■ Your objective
From the first line of the entries below to the line with "The predicted pose", give each line again exactly.

■ Input
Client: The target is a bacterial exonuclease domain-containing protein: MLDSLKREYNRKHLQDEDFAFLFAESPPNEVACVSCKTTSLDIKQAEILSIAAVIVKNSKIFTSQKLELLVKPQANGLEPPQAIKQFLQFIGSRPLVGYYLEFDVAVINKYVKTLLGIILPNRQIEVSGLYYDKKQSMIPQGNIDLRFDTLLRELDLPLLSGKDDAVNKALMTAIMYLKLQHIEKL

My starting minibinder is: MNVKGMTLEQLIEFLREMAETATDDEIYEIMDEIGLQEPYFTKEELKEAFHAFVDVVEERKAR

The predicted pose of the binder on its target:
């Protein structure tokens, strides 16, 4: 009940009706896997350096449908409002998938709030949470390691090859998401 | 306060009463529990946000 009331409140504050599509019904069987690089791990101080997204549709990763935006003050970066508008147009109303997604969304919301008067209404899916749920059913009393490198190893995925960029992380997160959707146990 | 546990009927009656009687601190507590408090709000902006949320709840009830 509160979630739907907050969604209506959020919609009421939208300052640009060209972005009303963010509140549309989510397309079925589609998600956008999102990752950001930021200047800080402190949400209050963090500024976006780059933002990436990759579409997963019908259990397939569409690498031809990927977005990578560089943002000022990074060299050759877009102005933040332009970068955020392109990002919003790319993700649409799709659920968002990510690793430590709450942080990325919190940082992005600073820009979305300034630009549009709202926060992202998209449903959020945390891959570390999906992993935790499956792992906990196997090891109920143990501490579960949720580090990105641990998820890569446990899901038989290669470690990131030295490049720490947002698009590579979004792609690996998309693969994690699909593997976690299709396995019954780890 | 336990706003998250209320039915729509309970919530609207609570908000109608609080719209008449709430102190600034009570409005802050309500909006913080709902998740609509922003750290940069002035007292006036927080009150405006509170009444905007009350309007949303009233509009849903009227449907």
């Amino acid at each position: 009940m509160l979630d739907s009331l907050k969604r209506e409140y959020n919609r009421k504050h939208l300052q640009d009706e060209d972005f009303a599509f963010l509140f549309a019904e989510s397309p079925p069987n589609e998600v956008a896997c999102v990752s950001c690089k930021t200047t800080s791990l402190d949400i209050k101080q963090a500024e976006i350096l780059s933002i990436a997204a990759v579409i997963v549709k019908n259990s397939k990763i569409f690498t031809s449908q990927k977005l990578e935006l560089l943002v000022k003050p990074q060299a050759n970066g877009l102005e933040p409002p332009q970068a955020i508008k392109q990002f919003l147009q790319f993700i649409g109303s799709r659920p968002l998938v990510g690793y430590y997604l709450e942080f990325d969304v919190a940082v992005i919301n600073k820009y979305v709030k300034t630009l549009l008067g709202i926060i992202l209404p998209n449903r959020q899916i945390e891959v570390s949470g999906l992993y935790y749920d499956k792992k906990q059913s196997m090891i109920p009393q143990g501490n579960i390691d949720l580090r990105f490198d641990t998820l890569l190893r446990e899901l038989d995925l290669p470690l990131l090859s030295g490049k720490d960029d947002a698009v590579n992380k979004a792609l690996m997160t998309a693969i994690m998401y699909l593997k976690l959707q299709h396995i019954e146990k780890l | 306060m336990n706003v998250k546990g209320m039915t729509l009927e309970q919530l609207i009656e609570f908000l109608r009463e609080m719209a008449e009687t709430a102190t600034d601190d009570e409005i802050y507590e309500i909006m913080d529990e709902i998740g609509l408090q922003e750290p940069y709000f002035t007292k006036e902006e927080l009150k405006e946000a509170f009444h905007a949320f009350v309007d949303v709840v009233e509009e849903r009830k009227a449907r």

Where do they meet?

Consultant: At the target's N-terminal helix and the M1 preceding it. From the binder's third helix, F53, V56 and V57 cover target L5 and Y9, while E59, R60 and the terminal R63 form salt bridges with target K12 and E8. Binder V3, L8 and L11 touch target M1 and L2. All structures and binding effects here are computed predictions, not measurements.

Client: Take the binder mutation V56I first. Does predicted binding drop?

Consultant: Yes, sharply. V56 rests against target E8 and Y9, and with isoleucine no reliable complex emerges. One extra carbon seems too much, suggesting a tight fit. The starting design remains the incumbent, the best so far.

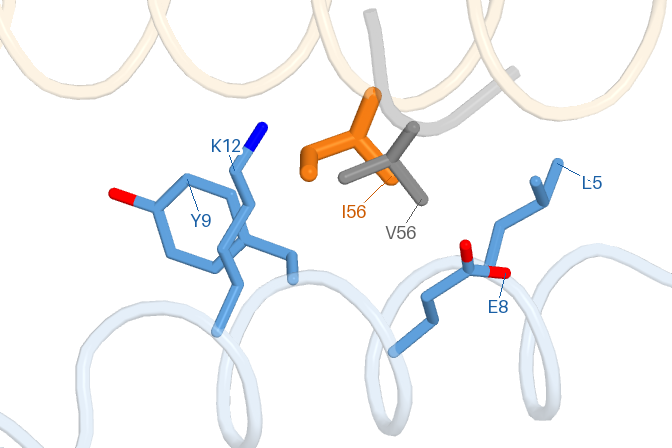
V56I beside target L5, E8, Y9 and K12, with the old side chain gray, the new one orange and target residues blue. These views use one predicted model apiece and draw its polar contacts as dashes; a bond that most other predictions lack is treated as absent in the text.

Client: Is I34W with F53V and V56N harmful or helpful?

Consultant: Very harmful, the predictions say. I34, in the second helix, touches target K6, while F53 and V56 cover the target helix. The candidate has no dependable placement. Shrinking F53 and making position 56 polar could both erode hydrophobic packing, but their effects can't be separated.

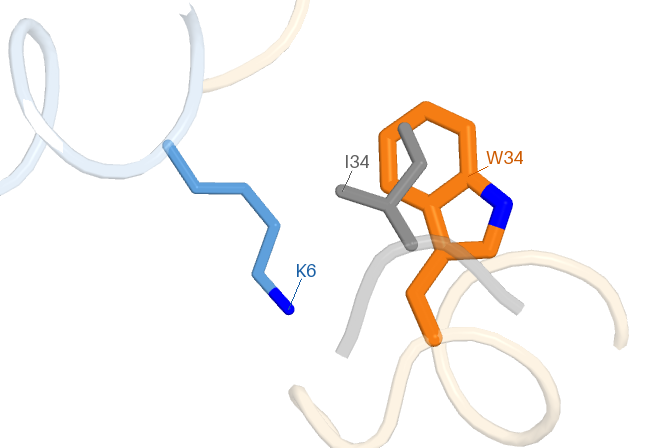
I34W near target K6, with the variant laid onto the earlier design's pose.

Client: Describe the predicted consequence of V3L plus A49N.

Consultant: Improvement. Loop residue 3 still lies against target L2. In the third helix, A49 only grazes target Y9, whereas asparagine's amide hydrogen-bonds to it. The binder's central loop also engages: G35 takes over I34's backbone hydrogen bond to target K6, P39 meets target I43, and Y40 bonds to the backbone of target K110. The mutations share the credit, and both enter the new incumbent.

■ Answer to this task
Client: The target is a bacterial exonuclease domain-containing protein: MLDSLKREYNRKHLQDEDFAFLFAESPPNEVACVSCKTTSLDIKQAEILSIAAVIVKNSKIFTSQKLELLVKPQANGLEPPQAIKQFLQFIGSRPLVGYYLEFDVAVINKYVKTLLGIILPNRQIEVSGLYYDKKQSMIPQGNIDLRFDTLLRELDLPLLSGKDDAVNKALMTAIMYLKLQHIEKL

My starting minibinder is: MNVKGMTLEQLIEFLREMAETATDDEIYEIMDEIGLQEPYFTKEELKEAFHAFVDVVEERKAR

The predicted pose of the binder on its target:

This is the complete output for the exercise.